** Exercise instructions **
Given the records below, pull every line with the word "Trial" into the answer.

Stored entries
--- START ---

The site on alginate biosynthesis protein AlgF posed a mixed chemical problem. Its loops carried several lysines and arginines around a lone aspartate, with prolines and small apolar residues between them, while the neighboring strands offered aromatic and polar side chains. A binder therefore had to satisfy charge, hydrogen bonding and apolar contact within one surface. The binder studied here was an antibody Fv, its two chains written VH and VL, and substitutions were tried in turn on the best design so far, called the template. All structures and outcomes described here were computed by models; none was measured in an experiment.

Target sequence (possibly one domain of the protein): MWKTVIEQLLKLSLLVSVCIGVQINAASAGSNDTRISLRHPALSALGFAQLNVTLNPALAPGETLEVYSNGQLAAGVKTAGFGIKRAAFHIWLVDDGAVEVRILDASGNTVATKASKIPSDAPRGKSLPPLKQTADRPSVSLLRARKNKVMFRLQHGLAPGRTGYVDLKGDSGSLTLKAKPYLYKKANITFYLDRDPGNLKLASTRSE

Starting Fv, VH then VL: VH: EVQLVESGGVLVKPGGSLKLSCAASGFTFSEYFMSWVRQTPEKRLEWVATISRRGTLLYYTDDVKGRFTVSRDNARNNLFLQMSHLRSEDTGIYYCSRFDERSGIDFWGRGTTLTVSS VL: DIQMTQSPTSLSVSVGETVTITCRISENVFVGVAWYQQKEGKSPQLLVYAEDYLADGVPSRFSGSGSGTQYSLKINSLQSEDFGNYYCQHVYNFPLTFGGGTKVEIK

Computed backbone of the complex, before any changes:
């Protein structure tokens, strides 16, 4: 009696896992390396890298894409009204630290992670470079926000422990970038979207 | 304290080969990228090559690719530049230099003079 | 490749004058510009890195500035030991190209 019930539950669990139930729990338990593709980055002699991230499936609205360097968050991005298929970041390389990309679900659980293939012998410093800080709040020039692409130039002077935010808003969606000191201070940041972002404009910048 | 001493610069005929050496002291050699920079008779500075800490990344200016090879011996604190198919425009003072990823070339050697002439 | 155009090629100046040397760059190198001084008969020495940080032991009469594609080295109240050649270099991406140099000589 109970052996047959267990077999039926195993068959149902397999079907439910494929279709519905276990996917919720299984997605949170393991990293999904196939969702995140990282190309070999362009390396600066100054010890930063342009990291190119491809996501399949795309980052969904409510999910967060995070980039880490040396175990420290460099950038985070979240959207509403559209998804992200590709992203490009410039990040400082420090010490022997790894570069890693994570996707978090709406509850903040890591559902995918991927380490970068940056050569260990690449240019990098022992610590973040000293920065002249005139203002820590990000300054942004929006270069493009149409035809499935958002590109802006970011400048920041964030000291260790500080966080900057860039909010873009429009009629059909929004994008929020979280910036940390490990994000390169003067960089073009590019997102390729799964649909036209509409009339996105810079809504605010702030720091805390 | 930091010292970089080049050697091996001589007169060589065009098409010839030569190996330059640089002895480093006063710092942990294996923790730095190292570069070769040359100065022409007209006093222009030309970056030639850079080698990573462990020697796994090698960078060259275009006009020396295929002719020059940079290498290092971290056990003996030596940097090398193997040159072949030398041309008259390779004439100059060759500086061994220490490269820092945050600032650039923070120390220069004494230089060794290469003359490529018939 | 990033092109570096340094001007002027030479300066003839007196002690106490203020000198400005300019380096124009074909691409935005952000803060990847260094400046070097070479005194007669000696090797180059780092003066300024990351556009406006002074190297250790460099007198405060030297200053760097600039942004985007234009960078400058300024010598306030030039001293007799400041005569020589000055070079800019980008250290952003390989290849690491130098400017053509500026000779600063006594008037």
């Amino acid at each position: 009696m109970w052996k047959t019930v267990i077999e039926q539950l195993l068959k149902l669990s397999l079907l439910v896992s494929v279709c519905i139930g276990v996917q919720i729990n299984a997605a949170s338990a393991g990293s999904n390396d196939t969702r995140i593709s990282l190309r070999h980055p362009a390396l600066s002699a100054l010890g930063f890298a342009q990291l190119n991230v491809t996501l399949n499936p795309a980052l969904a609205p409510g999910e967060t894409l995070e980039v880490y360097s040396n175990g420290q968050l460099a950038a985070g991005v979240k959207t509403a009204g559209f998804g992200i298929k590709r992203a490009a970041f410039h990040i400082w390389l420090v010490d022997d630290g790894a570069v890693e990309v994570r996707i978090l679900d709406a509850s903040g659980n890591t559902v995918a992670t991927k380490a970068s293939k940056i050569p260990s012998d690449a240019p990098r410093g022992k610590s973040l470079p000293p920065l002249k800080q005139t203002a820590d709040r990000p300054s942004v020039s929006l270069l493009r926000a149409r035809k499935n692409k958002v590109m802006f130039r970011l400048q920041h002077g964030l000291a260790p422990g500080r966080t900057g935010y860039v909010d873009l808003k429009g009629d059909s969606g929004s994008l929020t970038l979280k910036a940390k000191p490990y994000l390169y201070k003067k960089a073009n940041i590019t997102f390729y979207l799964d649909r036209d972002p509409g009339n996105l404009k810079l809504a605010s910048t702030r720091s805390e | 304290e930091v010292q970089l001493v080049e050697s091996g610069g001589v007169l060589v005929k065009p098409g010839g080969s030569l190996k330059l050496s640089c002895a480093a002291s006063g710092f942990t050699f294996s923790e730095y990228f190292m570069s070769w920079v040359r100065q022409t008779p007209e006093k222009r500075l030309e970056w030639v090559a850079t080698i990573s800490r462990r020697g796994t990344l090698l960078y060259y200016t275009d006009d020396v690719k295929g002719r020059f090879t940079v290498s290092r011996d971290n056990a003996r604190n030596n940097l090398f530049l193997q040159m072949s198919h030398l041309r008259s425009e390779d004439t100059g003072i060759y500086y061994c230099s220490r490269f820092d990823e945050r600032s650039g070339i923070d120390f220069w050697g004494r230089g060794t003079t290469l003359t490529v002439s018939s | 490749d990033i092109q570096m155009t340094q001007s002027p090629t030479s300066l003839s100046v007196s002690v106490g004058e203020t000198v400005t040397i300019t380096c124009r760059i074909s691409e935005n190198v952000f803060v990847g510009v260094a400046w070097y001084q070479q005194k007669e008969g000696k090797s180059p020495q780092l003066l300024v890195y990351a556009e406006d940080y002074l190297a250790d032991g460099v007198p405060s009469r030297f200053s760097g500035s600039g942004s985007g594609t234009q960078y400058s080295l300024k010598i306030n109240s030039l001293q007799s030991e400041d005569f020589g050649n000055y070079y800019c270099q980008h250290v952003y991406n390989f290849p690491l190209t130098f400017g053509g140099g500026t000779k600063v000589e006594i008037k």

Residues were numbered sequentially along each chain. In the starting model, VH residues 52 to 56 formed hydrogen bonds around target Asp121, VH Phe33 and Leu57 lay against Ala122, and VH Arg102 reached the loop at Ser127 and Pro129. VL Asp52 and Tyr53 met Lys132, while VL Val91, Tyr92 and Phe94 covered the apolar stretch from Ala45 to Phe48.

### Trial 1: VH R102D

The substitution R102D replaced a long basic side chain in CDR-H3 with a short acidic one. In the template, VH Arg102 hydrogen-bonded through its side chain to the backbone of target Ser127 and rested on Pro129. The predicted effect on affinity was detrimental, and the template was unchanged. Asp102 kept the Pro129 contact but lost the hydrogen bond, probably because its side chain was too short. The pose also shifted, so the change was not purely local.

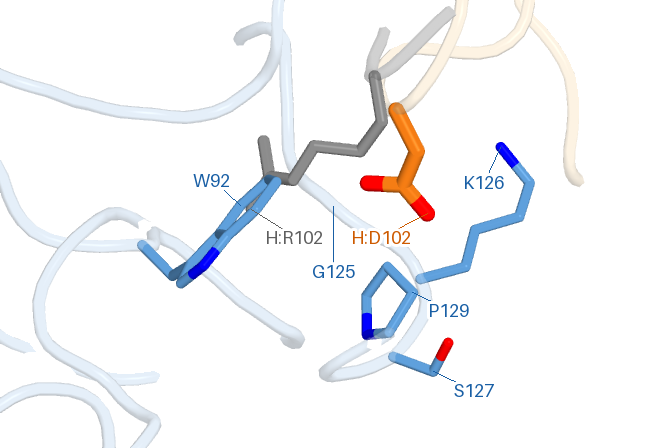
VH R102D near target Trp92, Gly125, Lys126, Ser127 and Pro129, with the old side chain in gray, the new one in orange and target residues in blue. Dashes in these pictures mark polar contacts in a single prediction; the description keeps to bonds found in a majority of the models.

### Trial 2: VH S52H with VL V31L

--- END ---

** Response to the exercise **
### Trial 1: VH R102D
### Trial 2: VH S52H with VL V31L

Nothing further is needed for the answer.